## [TASK ITEM]
Present each line of the entries below that holds the word "first".

────────────────────────────────────────

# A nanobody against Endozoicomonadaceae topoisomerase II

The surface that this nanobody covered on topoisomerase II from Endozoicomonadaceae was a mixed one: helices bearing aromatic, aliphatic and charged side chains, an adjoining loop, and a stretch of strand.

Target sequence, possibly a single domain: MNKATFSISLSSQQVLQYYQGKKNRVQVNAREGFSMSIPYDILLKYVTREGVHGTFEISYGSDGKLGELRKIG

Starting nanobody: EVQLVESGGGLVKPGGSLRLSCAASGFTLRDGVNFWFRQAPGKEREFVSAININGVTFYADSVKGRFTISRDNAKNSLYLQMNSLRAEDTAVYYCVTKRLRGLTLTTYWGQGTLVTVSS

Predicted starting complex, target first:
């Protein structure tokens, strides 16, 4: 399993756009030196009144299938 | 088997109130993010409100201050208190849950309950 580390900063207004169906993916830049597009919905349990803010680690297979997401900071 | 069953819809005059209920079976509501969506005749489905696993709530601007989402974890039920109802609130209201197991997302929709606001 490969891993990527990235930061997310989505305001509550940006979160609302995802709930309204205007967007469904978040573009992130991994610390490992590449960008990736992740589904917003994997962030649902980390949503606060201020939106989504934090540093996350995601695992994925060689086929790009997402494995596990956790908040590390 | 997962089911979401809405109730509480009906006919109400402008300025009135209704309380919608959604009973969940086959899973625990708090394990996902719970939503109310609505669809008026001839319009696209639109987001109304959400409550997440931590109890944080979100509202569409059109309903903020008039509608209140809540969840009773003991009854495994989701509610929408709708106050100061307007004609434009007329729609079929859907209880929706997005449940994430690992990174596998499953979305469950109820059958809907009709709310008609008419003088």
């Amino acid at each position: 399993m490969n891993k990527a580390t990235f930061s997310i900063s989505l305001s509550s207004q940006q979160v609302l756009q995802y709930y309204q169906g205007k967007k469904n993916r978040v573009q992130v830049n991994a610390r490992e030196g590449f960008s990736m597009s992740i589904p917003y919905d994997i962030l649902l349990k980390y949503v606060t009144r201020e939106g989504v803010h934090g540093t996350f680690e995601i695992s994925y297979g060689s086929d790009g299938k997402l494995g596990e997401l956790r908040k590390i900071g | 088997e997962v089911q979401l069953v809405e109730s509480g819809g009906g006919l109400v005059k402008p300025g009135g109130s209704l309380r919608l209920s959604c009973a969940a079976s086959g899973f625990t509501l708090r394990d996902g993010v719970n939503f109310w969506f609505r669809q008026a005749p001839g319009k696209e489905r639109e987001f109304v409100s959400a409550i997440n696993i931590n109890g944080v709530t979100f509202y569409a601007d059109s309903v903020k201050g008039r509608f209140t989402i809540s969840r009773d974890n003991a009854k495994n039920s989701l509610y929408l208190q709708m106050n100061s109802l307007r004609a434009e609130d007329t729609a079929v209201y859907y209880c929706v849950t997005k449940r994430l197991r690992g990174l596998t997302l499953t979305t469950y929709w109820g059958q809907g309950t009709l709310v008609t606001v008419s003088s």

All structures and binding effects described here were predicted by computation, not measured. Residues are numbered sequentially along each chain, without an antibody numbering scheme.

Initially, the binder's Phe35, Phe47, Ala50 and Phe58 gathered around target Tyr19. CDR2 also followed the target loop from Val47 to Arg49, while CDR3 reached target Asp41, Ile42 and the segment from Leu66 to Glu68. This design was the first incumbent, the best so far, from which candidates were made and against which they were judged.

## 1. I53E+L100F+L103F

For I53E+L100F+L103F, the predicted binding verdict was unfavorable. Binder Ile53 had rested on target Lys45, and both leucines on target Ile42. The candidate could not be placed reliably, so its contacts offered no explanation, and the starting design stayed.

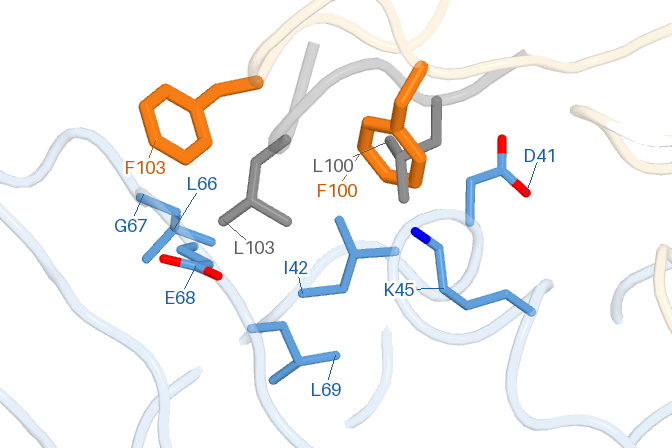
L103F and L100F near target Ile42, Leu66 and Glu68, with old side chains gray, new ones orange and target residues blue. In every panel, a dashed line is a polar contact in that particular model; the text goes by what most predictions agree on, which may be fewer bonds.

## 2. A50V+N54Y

────────────────────────────────────────

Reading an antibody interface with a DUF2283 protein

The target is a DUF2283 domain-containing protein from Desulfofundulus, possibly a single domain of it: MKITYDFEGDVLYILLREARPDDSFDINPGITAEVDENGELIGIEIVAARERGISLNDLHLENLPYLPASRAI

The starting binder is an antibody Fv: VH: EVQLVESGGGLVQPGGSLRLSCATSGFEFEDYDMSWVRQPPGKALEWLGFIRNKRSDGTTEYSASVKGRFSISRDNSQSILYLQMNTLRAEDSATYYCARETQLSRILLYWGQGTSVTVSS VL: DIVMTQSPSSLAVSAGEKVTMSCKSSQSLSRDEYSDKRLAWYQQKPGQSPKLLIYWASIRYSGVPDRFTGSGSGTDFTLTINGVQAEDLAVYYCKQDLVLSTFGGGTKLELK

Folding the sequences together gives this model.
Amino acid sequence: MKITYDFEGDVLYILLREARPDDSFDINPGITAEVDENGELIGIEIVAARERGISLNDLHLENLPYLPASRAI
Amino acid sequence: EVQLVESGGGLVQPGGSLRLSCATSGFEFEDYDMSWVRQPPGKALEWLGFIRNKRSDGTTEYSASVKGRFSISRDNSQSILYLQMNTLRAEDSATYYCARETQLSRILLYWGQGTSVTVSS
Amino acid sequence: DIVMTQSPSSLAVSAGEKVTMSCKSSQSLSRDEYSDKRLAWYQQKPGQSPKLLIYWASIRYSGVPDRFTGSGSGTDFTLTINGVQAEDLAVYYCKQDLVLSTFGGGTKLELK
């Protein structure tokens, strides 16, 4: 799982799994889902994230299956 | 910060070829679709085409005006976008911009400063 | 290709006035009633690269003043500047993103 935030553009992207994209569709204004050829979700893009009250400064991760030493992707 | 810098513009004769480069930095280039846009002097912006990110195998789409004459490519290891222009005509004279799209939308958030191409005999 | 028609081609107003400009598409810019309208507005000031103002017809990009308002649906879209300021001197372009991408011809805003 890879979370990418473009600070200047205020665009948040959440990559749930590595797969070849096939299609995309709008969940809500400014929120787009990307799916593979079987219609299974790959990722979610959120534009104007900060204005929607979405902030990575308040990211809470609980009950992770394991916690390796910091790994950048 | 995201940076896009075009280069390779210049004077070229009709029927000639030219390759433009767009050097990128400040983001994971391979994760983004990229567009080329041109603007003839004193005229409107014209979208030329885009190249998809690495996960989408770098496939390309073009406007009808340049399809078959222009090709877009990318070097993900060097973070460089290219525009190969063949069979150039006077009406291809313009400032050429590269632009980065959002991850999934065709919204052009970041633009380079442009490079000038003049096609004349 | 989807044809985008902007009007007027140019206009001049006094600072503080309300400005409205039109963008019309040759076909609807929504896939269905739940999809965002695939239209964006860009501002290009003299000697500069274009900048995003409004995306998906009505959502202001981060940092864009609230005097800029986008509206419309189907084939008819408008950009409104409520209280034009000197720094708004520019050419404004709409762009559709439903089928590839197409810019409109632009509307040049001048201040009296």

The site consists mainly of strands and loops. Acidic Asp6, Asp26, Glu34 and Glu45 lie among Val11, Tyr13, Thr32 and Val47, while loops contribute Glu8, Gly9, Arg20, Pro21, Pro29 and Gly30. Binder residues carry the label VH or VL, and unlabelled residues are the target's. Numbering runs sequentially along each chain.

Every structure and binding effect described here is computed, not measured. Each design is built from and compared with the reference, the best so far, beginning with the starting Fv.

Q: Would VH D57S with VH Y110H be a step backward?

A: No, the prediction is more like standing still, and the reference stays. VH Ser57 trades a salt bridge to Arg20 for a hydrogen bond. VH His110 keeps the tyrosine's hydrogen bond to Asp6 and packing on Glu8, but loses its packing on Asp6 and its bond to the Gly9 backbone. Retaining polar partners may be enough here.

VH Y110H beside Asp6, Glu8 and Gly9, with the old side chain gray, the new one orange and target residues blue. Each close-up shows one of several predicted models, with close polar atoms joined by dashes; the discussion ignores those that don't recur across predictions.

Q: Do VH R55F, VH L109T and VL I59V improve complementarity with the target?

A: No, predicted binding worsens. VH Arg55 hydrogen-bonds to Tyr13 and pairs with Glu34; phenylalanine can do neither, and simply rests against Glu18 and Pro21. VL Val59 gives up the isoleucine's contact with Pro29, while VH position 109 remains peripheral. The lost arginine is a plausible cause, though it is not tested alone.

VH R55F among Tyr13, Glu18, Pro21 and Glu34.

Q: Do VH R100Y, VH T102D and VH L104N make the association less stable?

────────────────────────────────────────

## [WRITTEN SOLUTION]
Predicted starting complex, target first:
Initially, the binder's Phe35, Phe47, Ala50 and Phe58 gathered around target Tyr19. CDR2 also followed the target loop from Val47 to Arg49, while CDR3 reached target Asp41, Ile42 and the segment from Leu66 to Glu68. This design was the first incumbent, the best so far, from which candidates were made and against which they were judged.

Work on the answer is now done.